Swimming is a form of exercise that is often overlooked. It may not be as high impact as, say, weight training or wind sprints, but it is an amazing way to condition your body — if you do it right.


The most important part of swimming is not hydrodynamic swim suits, but form. The proper form of a stroke not only makes the exercise more effective, utilizing all the muscle groups possible, but it also makes it far safer. Rotator cuff injuries are quite common in swimming, because a great deal of stress is placed on it if the front crawl, the most common stroke, is not performed correctly.

It’s important to learn the form of the strokes before attempting to swim intensely. The specific forms can be found littered around the Internet. Don’t feel, however, that you must have mastered a stroke to go swimming; professional athletes strive for years to master the form of strokes. It isn’t necessary for a good workout.

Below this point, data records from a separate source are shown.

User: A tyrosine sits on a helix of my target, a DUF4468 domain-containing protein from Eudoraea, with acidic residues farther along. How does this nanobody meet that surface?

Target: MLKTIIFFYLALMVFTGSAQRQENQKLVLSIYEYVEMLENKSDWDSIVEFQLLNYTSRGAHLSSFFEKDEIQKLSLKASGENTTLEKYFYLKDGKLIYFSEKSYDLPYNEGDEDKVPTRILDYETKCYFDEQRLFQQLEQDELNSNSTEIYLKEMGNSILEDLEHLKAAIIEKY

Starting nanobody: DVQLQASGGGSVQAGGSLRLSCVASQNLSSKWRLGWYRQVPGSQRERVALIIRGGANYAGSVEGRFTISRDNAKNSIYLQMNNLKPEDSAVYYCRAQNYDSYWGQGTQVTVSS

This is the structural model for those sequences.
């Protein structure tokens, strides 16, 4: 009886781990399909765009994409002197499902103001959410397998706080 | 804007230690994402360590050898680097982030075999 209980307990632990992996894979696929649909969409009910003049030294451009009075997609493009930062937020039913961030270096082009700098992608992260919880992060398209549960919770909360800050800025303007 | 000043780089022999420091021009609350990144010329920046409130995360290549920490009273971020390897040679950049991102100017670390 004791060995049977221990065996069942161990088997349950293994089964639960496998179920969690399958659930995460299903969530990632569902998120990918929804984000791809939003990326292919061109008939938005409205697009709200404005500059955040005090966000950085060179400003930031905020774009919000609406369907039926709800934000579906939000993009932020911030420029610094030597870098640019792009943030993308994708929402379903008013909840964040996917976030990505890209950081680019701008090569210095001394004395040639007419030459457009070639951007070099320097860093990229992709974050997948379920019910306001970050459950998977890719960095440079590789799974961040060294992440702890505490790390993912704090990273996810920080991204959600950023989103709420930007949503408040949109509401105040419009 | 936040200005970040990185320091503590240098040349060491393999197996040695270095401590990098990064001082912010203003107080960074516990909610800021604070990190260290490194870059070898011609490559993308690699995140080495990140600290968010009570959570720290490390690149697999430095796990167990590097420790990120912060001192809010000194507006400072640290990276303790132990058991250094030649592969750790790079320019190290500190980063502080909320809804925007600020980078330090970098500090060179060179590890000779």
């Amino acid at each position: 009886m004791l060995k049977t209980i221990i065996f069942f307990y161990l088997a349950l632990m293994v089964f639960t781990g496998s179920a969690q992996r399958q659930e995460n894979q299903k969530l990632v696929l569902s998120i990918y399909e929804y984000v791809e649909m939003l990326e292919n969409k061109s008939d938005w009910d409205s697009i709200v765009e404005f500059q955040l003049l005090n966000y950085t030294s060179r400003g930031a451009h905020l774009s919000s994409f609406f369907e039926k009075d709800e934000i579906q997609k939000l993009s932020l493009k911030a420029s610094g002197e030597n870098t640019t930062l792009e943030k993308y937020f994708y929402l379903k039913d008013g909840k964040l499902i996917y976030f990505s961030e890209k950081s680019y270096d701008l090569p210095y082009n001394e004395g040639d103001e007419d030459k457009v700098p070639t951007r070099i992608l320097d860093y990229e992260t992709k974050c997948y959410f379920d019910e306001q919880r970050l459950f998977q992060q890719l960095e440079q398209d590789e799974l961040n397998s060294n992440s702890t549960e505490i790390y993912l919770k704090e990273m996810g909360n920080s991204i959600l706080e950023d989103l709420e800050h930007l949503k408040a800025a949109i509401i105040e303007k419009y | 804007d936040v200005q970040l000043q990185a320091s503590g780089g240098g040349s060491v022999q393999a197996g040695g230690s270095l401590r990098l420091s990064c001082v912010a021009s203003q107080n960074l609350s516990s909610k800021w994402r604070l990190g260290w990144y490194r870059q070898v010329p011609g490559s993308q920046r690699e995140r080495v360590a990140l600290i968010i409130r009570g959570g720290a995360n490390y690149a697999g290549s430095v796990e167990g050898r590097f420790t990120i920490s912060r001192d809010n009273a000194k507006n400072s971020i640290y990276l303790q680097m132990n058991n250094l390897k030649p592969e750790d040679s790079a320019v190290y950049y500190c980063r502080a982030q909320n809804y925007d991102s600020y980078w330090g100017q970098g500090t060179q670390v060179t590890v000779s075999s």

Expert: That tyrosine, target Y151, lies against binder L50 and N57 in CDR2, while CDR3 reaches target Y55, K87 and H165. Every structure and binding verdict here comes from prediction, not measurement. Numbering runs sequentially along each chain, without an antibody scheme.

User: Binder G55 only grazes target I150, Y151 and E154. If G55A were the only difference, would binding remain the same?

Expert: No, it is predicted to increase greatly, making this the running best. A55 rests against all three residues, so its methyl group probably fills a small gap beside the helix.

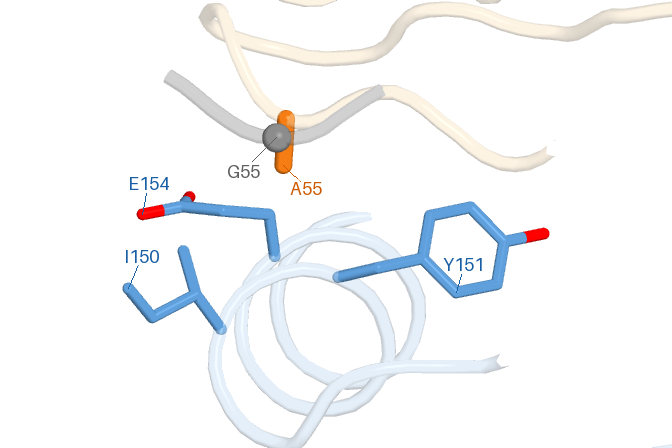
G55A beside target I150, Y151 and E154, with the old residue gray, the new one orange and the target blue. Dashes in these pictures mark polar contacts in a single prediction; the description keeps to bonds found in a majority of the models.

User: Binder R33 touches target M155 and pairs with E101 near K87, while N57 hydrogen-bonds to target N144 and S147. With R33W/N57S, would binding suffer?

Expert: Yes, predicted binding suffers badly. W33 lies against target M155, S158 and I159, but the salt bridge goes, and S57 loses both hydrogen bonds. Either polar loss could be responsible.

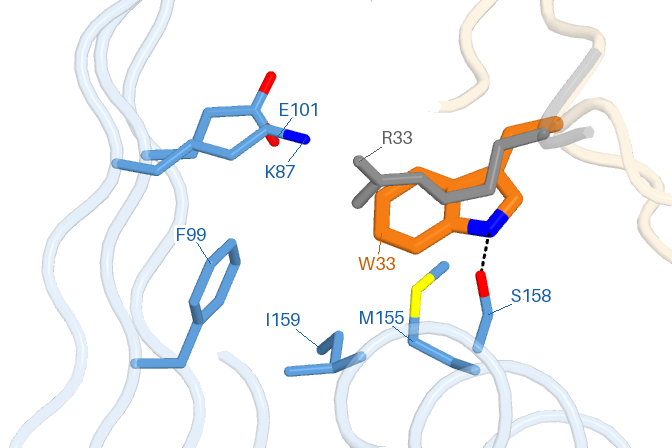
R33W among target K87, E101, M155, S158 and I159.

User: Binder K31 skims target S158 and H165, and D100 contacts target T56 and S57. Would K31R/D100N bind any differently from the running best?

Getting a workout swimming is a lot like getting a workout in the gym. You sometimes do large muscle groups all at once, and sometimes you isolate. While every stroke in swimming is a full-body workout, it works different muscles differently, and sometimes swimming two km of front crawl is just boring.

There are plenty of things you can do to isolate muscles while swimming. The first is to use a pull buoy. A pull buoy is a small foam flotation device that fits snugly between your thighs. It allows you to stay straight and afloat without kicking, leaving you the ability to isolate your upper body. You would be surprised at how intense and (pleasantly) painful pulls can be, and in addition to isolating your upper body muscle groups, it will help you focus on your upper body form.

The opposite of the pull buoy is the good ol’ fashioned flutter board. A few hundred metres of flutter kick may not seem hard, but it gets hard. It is great for every muscle group, particularly your lower body, and also great for your form.

There are plenty of other things you can do to increase the intensity or resistance of a swimming workout. My favourite, and least favourite, is to use flippers. You might be saying to yourself “that’s cheating; you’re just going faster,” and that would be stupid. By wearing flippers you are only increasing the surface area of your foot, thereby increasing the resistance of each kick. After doing dolphin kicks or even flutter kicks in flippers, a few hundred metres can be brutal.


The different strokes in swimming obviously focus on different muscle groups. However, every stroke uses basically every muscle group from the neck to the toes; it all depends on form and intensity. Different strokes are easier than others, and some are more efficient. The more efficient your stroke, the fewer calories you actually burn. Flopping around, barely moving, actually burns more calories than an efficient front crawl, where there is little wasted energy and therefore less effort.

As a workout, swimming burns about 89 per cent of what you might burn running for the same amount of time. So, if you ran at a reasonable pace for one hour straight, it would burn only 11 per cent more calories than swimming for one hour, and it is far easier.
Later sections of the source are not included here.